Make no mistake: FireEye is a long-term investment, and the company is still expanding its products and services that management believes will drive additional revenue as soon as the second half of 2017. Much of the optimism is from its newly launched Helix security platform product, which generated a last-minute surge of deals during the first quarter and enabled the company to top revenue estimates.

One reason for investors to finally turn bullish after the stock price has remained stagnant over the past year is that management has narrowed losses. Thanks to trimmed costs and overhead, the company's operating margin loss was 7% during the first quarter, a large improvement compared to the prior-year Q1's 44% loss.
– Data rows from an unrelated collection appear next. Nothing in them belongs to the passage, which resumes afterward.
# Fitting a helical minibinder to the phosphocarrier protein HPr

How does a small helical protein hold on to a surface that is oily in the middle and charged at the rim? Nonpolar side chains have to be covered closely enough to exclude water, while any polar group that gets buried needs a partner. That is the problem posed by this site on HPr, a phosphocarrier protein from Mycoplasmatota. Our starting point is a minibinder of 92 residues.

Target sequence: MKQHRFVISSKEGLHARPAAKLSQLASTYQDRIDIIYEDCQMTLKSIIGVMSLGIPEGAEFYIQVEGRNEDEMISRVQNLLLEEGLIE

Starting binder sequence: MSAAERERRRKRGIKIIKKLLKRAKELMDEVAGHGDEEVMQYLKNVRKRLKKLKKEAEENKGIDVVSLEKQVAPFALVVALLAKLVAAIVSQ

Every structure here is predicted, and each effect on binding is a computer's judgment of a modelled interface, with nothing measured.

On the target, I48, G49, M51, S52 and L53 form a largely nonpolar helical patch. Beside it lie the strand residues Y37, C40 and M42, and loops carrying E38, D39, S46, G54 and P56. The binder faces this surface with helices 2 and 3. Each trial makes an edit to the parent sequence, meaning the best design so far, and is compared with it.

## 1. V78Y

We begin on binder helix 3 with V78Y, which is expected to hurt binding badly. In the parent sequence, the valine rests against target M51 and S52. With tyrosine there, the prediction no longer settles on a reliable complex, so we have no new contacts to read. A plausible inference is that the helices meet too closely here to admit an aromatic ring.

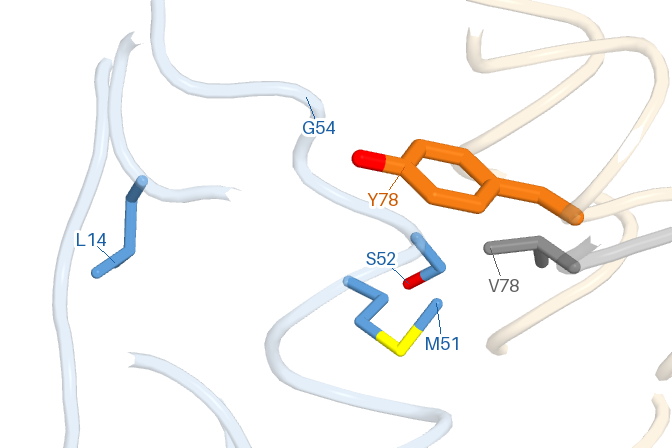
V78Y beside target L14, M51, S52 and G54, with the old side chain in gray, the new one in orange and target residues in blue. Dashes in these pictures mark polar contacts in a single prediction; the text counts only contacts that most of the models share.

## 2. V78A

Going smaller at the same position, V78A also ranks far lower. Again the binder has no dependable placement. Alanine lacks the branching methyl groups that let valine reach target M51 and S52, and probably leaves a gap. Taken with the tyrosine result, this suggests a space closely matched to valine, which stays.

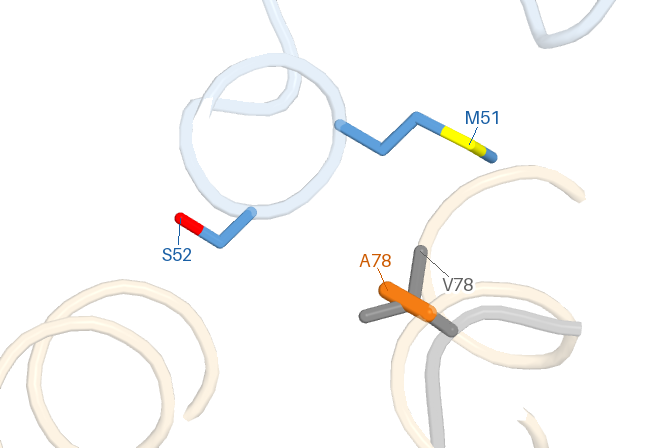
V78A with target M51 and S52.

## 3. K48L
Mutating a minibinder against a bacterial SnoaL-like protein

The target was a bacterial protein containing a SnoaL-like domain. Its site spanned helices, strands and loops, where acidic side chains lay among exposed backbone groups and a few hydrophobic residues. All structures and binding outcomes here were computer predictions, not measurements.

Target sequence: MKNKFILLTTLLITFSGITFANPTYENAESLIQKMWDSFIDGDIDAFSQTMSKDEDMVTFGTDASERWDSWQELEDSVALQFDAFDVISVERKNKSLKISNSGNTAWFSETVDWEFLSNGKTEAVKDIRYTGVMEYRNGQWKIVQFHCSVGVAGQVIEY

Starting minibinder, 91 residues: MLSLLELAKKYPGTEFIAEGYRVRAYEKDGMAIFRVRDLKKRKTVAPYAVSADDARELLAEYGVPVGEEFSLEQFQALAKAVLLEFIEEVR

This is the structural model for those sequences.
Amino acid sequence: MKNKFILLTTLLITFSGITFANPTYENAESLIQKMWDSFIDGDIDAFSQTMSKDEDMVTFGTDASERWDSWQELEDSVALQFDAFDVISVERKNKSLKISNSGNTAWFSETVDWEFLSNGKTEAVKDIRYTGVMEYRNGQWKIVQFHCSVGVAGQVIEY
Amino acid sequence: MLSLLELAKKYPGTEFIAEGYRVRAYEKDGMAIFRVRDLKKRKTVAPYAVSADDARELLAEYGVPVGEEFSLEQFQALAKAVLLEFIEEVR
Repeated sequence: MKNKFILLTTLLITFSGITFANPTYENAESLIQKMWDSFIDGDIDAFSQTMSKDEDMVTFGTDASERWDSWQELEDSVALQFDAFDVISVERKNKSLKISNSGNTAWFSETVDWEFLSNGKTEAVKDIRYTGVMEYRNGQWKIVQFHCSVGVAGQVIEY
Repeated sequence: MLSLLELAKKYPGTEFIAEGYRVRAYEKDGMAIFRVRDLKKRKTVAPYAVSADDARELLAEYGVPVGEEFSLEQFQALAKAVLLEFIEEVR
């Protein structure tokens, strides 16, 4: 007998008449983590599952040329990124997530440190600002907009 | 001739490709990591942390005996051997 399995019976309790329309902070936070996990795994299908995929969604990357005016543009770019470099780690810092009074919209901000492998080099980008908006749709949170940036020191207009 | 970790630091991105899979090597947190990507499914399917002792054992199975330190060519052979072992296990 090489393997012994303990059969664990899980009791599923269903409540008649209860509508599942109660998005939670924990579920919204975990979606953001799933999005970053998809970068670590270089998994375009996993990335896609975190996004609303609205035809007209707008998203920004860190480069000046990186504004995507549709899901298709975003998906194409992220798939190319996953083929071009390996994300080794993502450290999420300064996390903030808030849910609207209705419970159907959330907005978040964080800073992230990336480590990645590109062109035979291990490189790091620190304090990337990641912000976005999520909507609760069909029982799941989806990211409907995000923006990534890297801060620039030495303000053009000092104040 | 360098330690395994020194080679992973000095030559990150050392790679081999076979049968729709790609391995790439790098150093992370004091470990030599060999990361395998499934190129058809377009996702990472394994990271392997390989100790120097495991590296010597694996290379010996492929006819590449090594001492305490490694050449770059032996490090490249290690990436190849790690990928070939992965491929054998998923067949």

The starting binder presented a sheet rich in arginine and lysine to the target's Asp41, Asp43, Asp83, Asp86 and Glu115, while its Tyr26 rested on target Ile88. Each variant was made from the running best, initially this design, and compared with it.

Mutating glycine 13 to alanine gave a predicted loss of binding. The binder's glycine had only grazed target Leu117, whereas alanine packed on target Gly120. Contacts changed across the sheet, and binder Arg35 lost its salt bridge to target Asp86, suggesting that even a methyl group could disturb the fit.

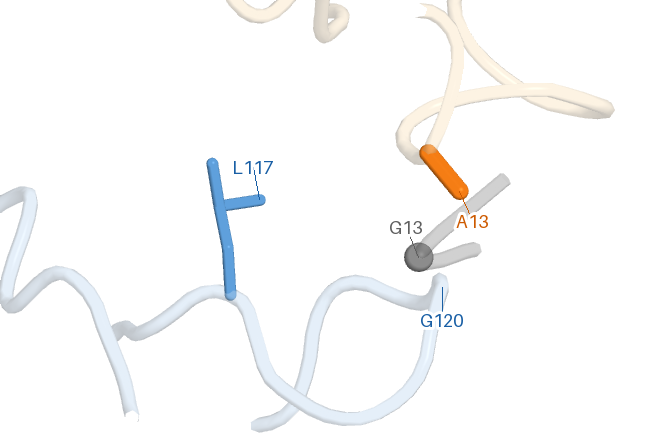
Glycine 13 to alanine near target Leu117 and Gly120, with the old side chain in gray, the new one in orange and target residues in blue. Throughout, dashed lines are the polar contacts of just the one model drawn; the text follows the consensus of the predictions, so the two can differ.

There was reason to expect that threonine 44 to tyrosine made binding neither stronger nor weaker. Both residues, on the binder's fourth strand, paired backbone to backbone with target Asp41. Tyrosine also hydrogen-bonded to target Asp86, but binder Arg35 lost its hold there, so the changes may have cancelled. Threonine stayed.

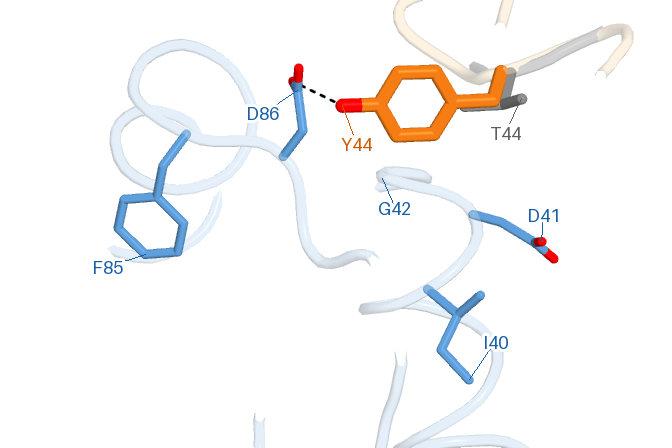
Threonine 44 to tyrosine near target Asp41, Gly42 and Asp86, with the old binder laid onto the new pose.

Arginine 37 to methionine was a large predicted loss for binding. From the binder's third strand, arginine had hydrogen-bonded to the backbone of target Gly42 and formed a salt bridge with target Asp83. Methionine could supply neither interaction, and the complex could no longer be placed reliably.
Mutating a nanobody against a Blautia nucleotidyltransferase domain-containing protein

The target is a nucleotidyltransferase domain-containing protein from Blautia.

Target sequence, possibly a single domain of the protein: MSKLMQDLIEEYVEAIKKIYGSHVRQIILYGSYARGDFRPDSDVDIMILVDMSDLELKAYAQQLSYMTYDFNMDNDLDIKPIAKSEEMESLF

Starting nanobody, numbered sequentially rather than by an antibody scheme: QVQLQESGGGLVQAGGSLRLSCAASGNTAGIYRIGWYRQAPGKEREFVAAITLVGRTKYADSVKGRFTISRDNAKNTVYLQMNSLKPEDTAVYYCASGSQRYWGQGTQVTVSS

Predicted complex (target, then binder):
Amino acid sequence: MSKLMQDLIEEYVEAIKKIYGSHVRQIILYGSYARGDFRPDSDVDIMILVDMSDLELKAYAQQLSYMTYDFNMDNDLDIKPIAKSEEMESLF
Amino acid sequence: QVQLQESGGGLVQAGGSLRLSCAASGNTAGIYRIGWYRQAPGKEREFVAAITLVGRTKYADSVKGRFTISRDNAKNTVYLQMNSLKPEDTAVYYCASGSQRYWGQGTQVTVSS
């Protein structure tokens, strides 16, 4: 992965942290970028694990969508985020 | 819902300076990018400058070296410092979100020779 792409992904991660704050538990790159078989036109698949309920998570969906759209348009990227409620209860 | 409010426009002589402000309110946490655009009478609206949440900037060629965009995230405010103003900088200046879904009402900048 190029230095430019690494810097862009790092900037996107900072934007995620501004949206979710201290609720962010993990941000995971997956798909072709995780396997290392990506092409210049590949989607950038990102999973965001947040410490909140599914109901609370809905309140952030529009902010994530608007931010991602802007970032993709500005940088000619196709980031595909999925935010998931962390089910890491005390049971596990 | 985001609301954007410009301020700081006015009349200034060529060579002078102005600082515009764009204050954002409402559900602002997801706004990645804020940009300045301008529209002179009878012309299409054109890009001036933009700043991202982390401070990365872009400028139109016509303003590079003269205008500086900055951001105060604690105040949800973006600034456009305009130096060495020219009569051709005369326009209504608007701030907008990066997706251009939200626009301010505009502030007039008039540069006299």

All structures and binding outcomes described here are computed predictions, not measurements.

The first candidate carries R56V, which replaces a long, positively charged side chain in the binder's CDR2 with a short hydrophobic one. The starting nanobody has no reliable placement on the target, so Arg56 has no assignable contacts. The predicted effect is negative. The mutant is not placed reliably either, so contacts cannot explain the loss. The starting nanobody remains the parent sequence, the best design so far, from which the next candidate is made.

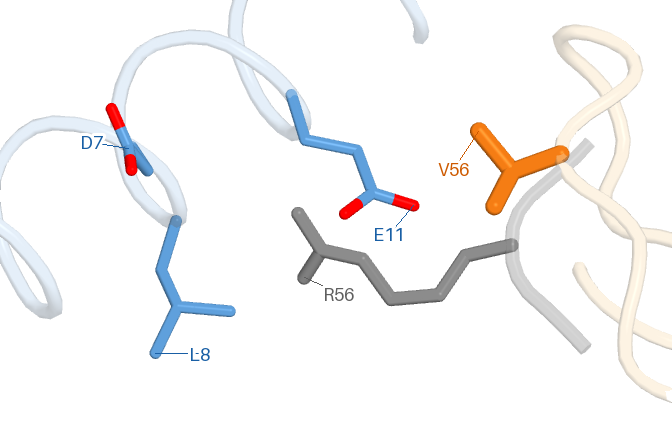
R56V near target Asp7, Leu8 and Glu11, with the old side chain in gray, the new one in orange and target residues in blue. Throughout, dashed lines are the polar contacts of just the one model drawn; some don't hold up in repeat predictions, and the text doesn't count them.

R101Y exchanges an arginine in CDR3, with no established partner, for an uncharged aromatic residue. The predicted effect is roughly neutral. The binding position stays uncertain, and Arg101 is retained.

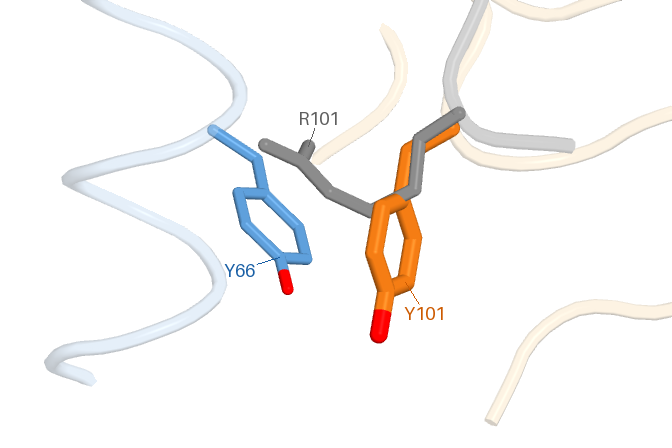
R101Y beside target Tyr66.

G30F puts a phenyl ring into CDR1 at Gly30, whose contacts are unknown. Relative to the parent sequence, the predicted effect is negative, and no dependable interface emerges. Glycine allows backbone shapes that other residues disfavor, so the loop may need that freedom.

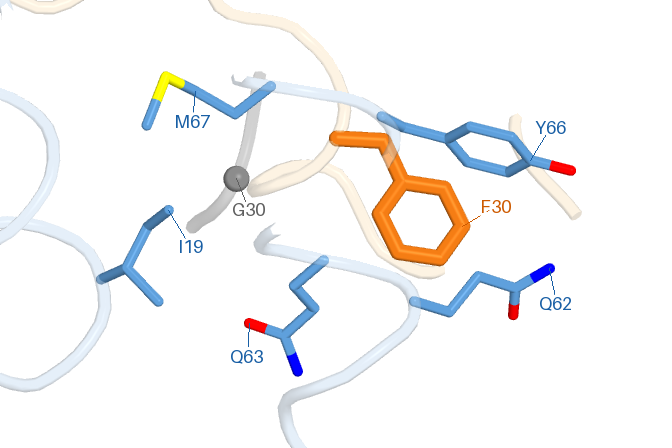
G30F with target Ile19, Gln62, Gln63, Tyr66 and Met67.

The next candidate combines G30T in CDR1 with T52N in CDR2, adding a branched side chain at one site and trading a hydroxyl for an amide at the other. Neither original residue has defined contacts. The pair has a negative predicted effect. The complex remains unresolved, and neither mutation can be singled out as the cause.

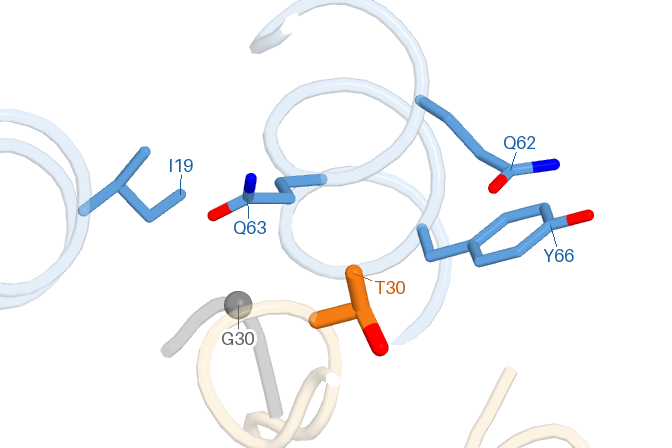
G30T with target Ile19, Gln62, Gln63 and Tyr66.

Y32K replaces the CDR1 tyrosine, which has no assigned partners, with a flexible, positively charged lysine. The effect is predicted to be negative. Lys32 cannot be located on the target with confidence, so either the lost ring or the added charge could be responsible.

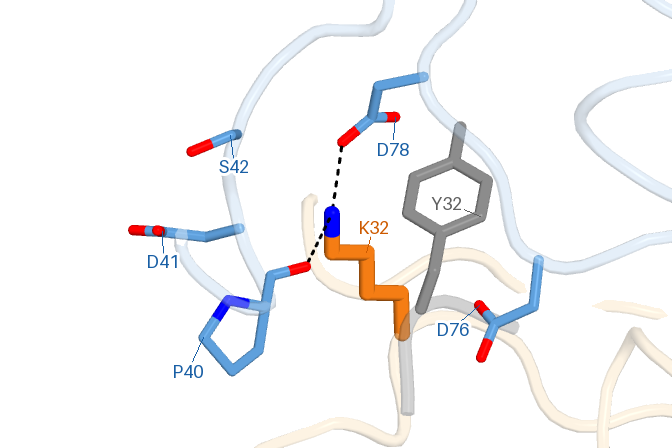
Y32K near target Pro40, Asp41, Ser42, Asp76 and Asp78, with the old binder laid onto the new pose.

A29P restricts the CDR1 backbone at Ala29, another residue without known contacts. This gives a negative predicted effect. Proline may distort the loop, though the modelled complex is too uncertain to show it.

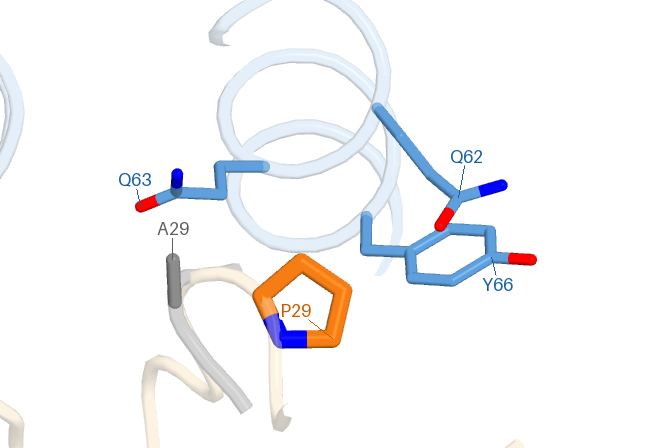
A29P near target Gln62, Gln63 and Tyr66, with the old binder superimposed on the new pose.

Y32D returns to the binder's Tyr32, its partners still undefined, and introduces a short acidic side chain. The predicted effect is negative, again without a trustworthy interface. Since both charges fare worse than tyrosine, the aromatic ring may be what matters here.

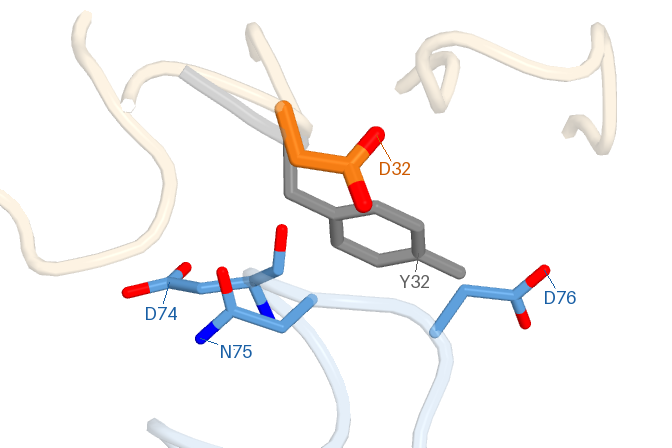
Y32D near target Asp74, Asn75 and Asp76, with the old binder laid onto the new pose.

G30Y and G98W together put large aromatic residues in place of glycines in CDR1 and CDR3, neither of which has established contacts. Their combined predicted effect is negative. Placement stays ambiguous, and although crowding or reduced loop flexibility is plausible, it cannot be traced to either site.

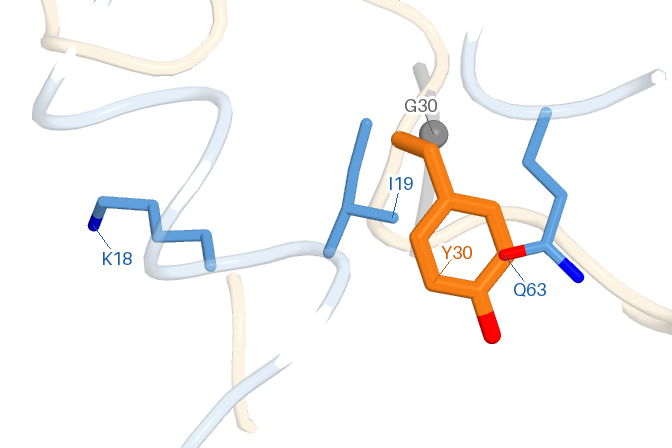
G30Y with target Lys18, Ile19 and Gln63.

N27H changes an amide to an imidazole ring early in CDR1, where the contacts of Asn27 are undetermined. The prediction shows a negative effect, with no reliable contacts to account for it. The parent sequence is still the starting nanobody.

Our world is filled with more internet connectivity than ever, opening the doors for an increasing number of sophisticated cyberattacks, and that trend isn't going to reverse. These attacks simply aren't stopped by traditional security services, such as firewalls and typical antivirus programs. As the threat levels increase in number and sophistication, it sets the stage for FireEye to continue innovating new products while shoring up its costs and approaching profitability. If management can execute on growing its bottom line, this is definitely a stock with high-return potential -- just be sure you're willing to accept the sizable amount of risk that comes with the investment.